- _WHAT IS REQUIRED_: Verbatim, and with nothing else, reproduce the data below from its first line through the line containing "Here is the".

- _AVAILABLE RECORDS_:
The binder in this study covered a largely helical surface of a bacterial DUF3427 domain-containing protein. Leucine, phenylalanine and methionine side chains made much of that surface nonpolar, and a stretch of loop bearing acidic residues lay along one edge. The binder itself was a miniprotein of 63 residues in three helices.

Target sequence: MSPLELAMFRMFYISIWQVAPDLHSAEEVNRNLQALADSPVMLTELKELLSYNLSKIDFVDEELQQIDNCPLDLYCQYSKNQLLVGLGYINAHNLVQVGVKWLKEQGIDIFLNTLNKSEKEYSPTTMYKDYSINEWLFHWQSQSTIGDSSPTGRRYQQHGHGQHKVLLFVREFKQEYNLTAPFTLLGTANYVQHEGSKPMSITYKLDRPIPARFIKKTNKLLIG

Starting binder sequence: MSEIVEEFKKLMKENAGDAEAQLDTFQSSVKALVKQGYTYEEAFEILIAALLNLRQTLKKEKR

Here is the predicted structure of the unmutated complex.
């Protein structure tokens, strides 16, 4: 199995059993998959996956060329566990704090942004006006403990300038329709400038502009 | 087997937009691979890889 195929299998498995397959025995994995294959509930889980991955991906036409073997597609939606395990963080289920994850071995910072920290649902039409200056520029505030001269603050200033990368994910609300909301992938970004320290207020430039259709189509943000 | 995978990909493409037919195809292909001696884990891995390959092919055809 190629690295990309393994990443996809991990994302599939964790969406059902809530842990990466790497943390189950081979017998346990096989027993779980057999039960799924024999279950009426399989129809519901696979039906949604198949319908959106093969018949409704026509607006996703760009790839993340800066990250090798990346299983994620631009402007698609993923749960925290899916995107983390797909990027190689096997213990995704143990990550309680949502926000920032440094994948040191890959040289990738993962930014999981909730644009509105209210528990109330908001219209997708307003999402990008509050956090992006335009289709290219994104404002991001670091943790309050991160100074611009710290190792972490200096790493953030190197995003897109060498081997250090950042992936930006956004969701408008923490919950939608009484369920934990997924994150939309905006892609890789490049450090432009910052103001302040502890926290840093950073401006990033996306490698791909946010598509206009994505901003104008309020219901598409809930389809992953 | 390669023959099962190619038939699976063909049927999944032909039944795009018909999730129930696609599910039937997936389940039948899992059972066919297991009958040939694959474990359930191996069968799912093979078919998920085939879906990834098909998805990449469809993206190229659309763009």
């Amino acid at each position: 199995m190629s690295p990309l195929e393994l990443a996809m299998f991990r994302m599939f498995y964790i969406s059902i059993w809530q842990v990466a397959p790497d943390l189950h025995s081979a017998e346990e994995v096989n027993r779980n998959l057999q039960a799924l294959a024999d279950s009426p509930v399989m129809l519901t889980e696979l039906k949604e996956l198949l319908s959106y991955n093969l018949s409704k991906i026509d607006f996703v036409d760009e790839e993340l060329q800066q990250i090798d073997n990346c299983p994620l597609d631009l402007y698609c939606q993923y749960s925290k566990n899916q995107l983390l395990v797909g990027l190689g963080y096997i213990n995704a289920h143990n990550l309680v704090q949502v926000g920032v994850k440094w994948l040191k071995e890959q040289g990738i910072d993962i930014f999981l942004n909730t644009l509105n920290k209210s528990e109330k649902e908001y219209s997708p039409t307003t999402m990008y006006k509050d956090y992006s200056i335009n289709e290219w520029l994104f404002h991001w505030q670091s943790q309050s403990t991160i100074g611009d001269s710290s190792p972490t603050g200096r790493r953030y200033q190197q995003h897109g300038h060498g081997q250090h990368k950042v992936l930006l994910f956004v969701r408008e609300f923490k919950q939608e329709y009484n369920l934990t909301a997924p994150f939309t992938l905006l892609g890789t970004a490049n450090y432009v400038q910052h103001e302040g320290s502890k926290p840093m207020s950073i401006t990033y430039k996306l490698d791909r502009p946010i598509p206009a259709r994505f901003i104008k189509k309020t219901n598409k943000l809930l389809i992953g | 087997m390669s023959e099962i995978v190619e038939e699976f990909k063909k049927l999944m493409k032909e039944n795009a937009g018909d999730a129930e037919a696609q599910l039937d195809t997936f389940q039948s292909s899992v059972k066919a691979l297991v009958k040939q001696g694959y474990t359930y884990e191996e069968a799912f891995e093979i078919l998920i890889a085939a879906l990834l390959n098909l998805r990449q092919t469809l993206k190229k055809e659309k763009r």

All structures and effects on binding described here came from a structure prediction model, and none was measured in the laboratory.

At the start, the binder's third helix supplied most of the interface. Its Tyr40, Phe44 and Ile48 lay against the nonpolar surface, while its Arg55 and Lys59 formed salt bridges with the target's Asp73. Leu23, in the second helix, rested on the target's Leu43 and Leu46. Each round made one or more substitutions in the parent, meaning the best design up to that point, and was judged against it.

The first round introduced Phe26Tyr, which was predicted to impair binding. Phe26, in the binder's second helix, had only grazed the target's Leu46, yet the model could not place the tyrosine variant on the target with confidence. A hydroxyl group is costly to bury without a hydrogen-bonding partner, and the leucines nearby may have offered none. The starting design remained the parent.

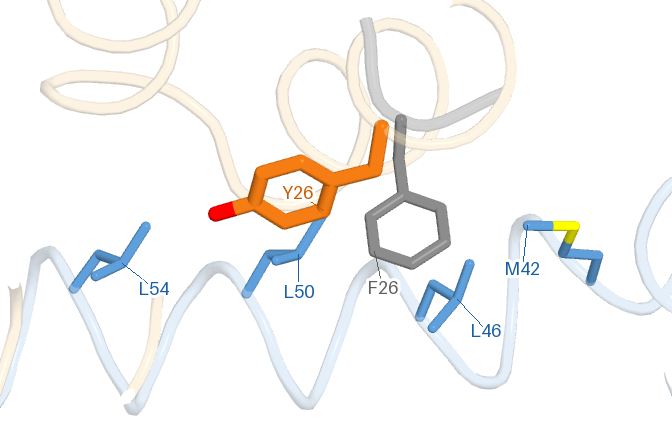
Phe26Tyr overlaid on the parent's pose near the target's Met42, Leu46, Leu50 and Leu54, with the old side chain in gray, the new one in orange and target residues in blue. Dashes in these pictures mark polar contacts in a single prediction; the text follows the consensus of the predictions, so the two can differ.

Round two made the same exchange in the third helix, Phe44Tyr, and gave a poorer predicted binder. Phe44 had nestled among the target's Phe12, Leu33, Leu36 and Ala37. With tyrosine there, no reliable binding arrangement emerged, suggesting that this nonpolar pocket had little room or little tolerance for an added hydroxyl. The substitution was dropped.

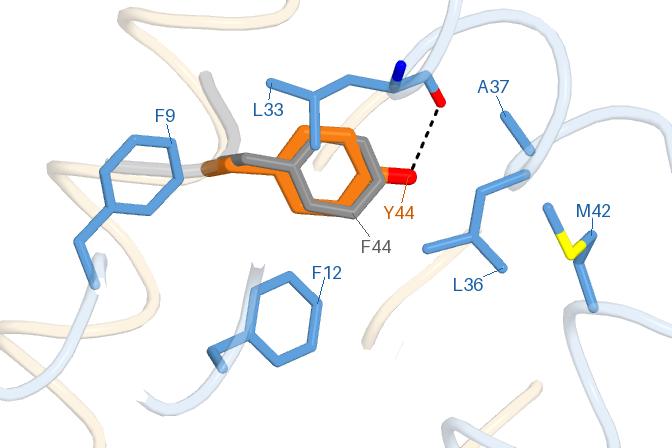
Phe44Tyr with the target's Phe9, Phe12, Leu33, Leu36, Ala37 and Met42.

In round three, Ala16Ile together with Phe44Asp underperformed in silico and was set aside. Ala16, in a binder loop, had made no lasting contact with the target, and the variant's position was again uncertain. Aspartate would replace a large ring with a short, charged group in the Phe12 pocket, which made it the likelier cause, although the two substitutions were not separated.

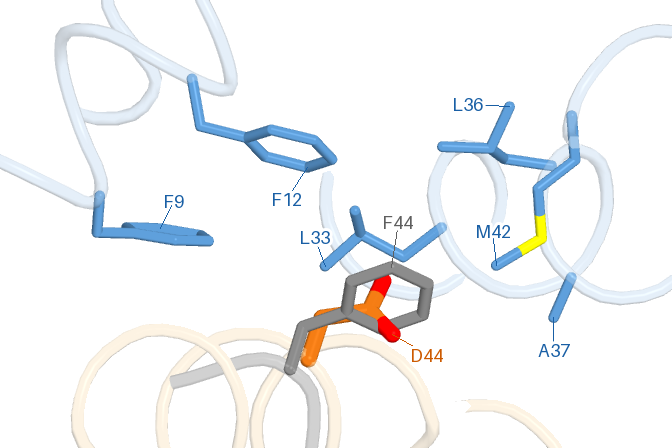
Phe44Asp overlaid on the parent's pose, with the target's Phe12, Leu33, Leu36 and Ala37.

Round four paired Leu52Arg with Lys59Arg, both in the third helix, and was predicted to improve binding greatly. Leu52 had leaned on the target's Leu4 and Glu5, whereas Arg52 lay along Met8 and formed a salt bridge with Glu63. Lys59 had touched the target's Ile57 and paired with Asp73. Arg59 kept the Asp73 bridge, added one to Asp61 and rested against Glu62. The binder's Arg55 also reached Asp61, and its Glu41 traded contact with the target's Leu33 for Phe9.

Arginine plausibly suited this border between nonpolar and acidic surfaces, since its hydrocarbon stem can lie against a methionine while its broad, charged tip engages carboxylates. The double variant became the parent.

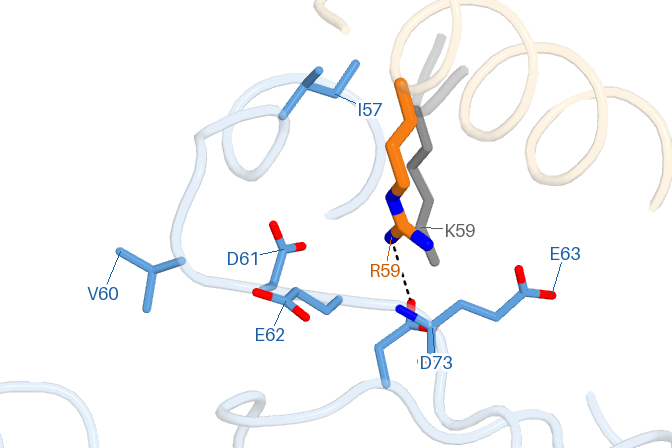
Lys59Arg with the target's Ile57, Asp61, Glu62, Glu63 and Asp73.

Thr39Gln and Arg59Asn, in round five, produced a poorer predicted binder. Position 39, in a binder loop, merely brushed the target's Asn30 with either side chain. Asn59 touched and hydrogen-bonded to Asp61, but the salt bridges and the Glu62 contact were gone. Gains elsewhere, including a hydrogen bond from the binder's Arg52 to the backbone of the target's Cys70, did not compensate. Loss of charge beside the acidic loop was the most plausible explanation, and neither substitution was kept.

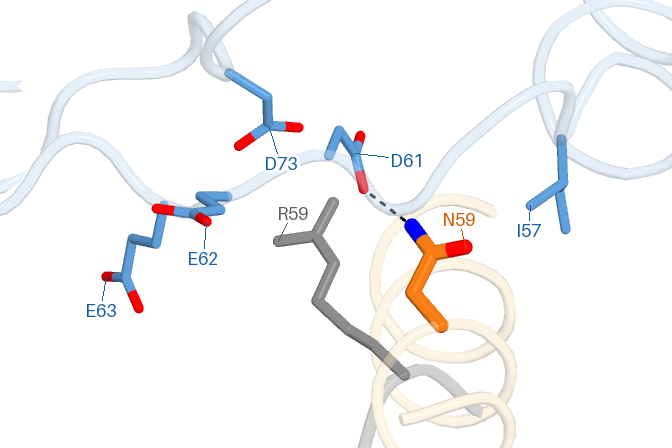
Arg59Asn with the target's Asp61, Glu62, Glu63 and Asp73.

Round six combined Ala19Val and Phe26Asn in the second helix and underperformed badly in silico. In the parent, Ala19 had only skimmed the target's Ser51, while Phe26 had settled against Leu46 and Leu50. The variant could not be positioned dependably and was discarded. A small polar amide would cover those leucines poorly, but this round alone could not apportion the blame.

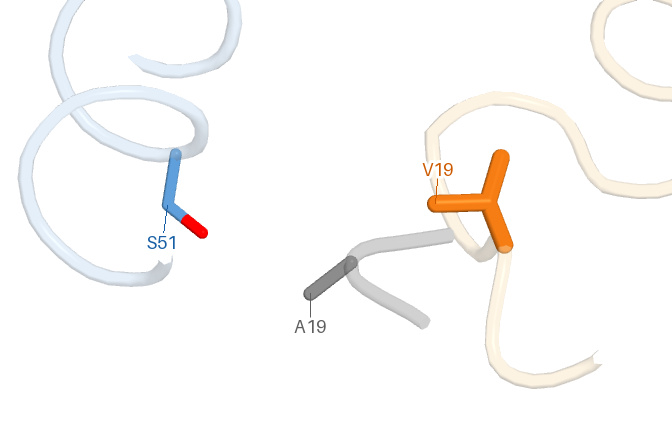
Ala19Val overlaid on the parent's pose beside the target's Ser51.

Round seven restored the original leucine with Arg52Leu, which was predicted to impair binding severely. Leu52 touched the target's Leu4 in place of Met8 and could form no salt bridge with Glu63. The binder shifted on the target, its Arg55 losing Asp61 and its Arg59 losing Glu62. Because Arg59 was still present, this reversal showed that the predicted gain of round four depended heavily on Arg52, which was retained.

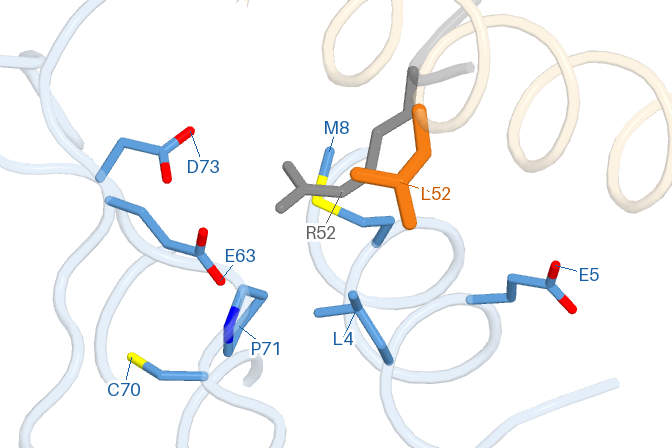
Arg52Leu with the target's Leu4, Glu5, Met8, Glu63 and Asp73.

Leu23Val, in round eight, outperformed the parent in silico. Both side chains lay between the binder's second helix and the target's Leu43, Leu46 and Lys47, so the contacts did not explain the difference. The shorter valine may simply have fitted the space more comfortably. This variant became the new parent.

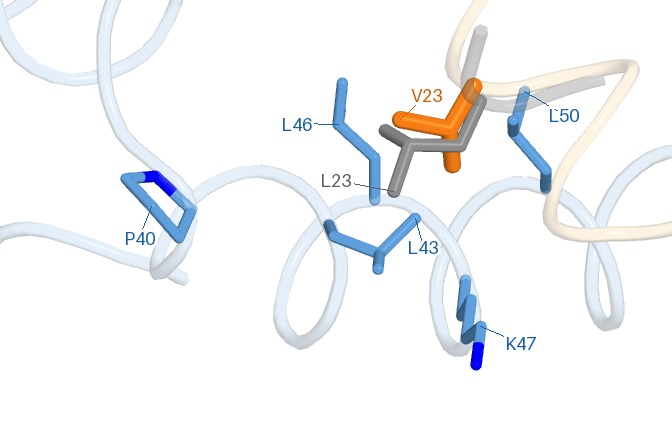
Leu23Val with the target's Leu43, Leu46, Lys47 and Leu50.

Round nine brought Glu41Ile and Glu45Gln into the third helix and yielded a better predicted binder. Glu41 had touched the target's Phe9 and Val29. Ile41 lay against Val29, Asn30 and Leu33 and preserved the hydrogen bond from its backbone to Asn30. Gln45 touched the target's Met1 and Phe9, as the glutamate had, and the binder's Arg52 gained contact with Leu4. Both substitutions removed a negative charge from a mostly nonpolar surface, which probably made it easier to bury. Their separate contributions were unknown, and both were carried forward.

- _SOLUTION FOR THIS PROBLEM_:
The binder in this study covered a largely helical surface of a bacterial DUF3427 domain-containing protein. Leucine, phenylalanine and methionine side chains made much of that surface nonpolar, and a stretch of loop bearing acidic residues lay along one edge. The binder itself was a miniprotein of 63 residues in three helices.

Target sequence: MSPLELAMFRMFYISIWQVAPDLHSAEEVNRNLQALADSPVMLTELKELLSYNLSKIDFVDEELQQIDNCPLDLYCQYSKNQLLVGLGYINAHNLVQVGVKWLKEQGIDIFLNTLNKSEKEYSPTTMYKDYSINEWLFHWQSQSTIGDSSPTGRRYQQHGHGQHKVLLFVREFKQEYNLTAPFTLLGTANYVQHEGSKPMSITYKLDRPIPARFIKKTNKLLIG

Starting binder sequence: MSEIVEEFKKLMKENAGDAEAQLDTFQSSVKALVKQGYTYEEAFEILIAALLNLRQTLKKEKR

Here is the predicted structure of the unmutated complex.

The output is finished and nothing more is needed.